YOUR GOAL
Your answer should be only the lines below from the one with "Result: It is predicted" to the one with "What is your", repeated exactly, ends included.

(Dataset items)

***

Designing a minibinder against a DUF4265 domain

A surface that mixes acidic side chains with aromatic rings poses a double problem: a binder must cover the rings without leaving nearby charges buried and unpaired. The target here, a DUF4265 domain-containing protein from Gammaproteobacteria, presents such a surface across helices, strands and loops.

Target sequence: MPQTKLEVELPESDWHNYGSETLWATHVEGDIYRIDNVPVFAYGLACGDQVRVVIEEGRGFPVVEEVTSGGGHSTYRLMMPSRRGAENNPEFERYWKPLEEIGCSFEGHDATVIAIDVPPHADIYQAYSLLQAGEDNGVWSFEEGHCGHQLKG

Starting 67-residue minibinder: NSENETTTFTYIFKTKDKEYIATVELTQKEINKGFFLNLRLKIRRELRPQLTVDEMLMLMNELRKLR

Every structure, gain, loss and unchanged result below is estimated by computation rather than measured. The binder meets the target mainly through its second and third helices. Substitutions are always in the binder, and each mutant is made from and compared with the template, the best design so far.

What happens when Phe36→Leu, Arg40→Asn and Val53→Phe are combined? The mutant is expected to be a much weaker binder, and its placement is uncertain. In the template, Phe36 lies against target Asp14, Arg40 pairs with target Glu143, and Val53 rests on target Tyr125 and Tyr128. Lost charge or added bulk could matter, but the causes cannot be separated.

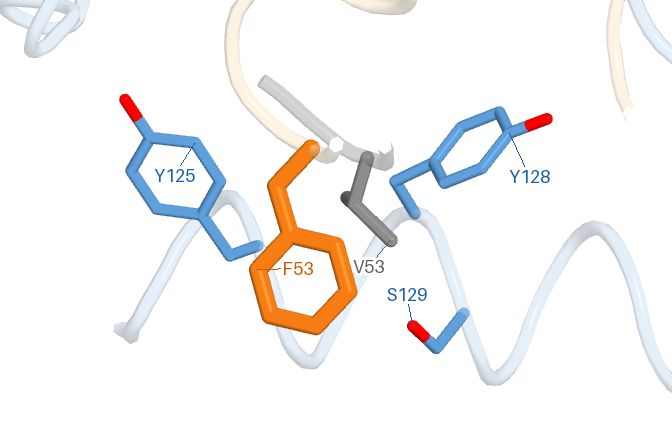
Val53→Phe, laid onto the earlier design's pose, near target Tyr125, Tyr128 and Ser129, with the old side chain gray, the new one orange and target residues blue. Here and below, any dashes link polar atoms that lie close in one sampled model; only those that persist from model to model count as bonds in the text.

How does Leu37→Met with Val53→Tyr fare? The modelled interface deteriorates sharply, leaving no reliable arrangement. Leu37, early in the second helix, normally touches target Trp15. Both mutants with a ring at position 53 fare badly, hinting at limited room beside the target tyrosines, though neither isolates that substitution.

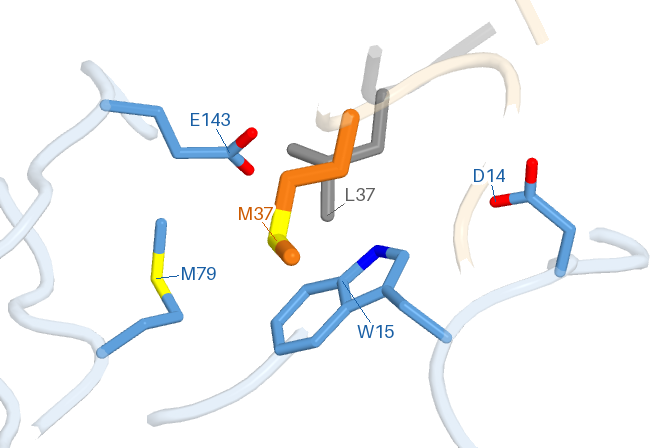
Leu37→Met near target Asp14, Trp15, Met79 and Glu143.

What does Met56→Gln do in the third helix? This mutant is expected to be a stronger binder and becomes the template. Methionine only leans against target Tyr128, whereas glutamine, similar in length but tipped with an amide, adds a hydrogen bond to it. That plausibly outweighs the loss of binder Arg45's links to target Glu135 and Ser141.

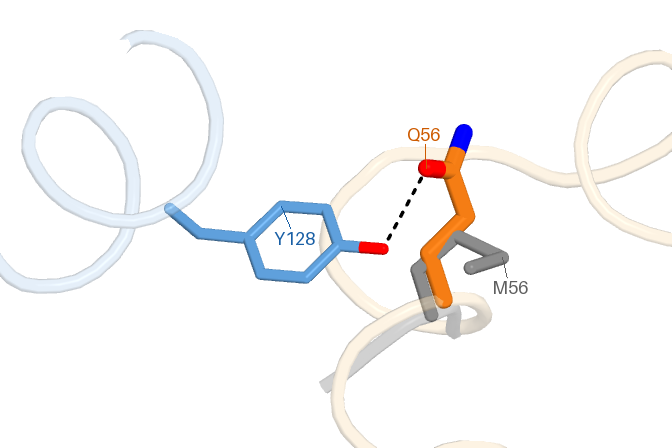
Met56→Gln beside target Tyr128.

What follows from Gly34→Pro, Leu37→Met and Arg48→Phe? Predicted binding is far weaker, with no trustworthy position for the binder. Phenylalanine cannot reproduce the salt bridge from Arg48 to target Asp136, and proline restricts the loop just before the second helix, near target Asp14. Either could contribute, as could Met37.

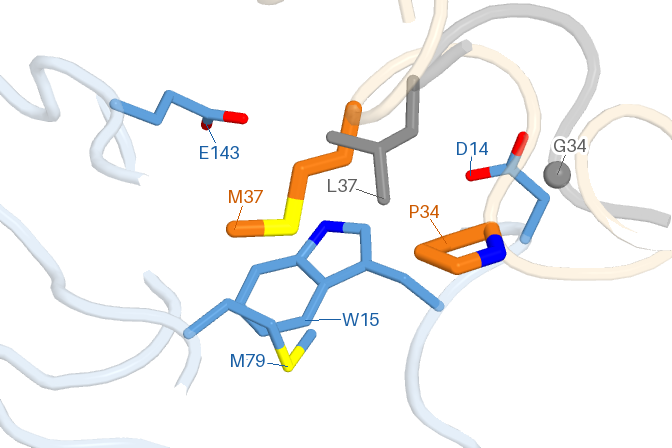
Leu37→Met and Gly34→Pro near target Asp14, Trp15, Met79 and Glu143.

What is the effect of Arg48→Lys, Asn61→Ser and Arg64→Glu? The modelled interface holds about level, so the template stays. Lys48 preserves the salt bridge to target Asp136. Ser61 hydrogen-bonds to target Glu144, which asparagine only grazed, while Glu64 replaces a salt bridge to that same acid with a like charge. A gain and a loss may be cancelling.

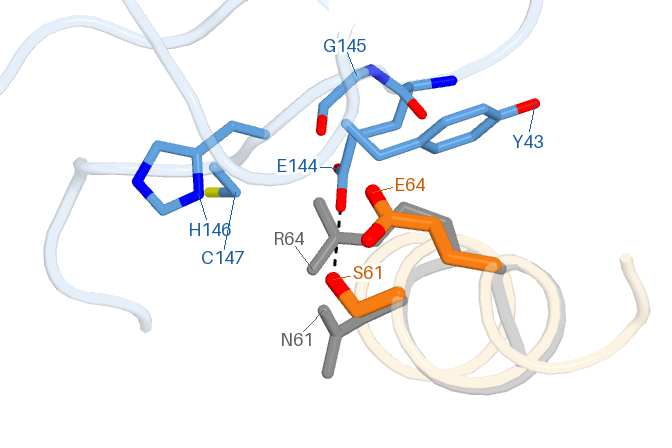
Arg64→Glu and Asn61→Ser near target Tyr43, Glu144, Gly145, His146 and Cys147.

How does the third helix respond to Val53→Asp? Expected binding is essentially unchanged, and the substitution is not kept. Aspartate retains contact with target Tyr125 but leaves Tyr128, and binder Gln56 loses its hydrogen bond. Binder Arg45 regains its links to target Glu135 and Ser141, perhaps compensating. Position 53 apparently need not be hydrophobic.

***

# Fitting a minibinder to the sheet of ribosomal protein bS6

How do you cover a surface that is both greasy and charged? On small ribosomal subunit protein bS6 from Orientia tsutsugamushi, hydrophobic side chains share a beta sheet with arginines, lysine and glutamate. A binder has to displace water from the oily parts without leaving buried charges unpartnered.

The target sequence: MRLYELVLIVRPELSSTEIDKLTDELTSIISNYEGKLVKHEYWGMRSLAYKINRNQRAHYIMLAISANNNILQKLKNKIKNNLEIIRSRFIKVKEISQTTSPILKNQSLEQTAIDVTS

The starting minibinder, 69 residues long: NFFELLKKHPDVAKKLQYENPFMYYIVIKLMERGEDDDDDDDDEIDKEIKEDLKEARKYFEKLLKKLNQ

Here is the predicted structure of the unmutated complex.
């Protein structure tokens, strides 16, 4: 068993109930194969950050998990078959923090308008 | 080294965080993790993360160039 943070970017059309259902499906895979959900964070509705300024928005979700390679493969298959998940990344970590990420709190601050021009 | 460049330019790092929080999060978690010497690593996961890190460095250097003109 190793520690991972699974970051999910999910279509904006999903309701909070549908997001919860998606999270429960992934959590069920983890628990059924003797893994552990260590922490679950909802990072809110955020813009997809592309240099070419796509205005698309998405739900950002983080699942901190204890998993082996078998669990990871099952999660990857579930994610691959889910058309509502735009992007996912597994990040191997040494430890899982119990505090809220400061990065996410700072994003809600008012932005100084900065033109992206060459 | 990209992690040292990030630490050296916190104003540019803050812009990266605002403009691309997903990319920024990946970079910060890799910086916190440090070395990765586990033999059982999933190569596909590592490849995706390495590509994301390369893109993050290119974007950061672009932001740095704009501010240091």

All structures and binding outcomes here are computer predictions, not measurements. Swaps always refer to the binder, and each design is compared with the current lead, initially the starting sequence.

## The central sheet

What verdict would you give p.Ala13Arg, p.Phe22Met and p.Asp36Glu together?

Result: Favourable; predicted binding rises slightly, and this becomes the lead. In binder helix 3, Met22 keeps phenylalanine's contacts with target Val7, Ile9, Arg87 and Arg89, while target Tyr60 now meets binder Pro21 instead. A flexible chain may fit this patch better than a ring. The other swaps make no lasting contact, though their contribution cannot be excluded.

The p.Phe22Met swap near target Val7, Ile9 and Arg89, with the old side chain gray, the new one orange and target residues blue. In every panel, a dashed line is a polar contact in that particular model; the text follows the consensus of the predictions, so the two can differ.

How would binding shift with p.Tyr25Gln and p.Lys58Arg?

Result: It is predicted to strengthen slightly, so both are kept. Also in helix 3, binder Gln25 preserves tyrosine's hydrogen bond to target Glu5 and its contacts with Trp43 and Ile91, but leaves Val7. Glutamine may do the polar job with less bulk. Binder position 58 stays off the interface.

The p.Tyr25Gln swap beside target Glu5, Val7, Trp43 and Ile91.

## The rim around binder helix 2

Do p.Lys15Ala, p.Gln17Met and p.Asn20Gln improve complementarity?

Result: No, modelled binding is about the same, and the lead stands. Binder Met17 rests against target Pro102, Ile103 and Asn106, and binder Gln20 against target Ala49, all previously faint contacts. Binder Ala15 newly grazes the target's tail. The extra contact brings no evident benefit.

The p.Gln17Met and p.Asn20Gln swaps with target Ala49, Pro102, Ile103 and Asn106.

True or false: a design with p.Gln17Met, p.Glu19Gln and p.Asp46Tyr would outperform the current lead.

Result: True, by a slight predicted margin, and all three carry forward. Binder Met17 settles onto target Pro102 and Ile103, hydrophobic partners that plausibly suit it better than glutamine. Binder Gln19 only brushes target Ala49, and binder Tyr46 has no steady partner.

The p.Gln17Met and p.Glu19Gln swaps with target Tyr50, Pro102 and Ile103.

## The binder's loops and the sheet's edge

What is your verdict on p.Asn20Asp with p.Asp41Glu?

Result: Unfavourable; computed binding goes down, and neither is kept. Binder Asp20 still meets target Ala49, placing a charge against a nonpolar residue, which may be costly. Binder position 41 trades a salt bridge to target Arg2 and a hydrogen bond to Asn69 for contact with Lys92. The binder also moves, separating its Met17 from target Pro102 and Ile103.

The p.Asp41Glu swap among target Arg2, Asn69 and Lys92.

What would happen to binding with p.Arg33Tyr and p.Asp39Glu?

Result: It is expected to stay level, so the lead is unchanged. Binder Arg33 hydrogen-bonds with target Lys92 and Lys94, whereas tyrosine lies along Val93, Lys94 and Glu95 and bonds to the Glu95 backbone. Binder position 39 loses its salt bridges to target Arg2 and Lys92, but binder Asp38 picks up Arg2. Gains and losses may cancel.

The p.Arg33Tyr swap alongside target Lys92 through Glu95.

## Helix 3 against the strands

***

WRITTEN ANSWER
Result: It is predicted to strengthen slightly, so both are kept. Also in helix 3, binder Gln25 preserves tyrosine's hydrogen bond to target Glu5 and its contacts with Trp43 and Ile91, but leaves Val7. Glutamine may do the polar job with less bulk. Binder position 58 stays off the interface.

The p.Tyr25Gln swap beside target Glu5, Val7, Trp43 and Ile91.

## The rim around binder helix 2

Do p.Lys15Ala, p.Gln17Met and p.Asn20Gln improve complementarity?

Result: No, modelled binding is about the same, and the lead stands. Binder Met17 rests against target Pro102, Ile103 and Asn106, and binder Gln20 against target Ala49, all previously faint contacts. Binder Ala15 newly grazes the target's tail. The extra contact brings no evident benefit.

The p.Gln17Met and p.Asn20Gln swaps with target Ala49, Pro102, Ile103 and Asn106.

True or false: a design with p.Gln17Met, p.Glu19Gln and p.Asp46Tyr would outperform the current lead.

Result: True, by a slight predicted margin, and all three carry forward. Binder Met17 settles onto target Pro102 and Ile103, hydrophobic partners that plausibly suit it better than glutamine. Binder Gln19 only brushes target Ala49, and binder Tyr46 has no steady partner.

The p.Gln17Met and p.Glu19Gln swaps with target Tyr50, Pro102 and Ile103.

## The binder's loops and the sheet's edge

What is your verdict on p.Asn20Asp with p.Asp41Glu?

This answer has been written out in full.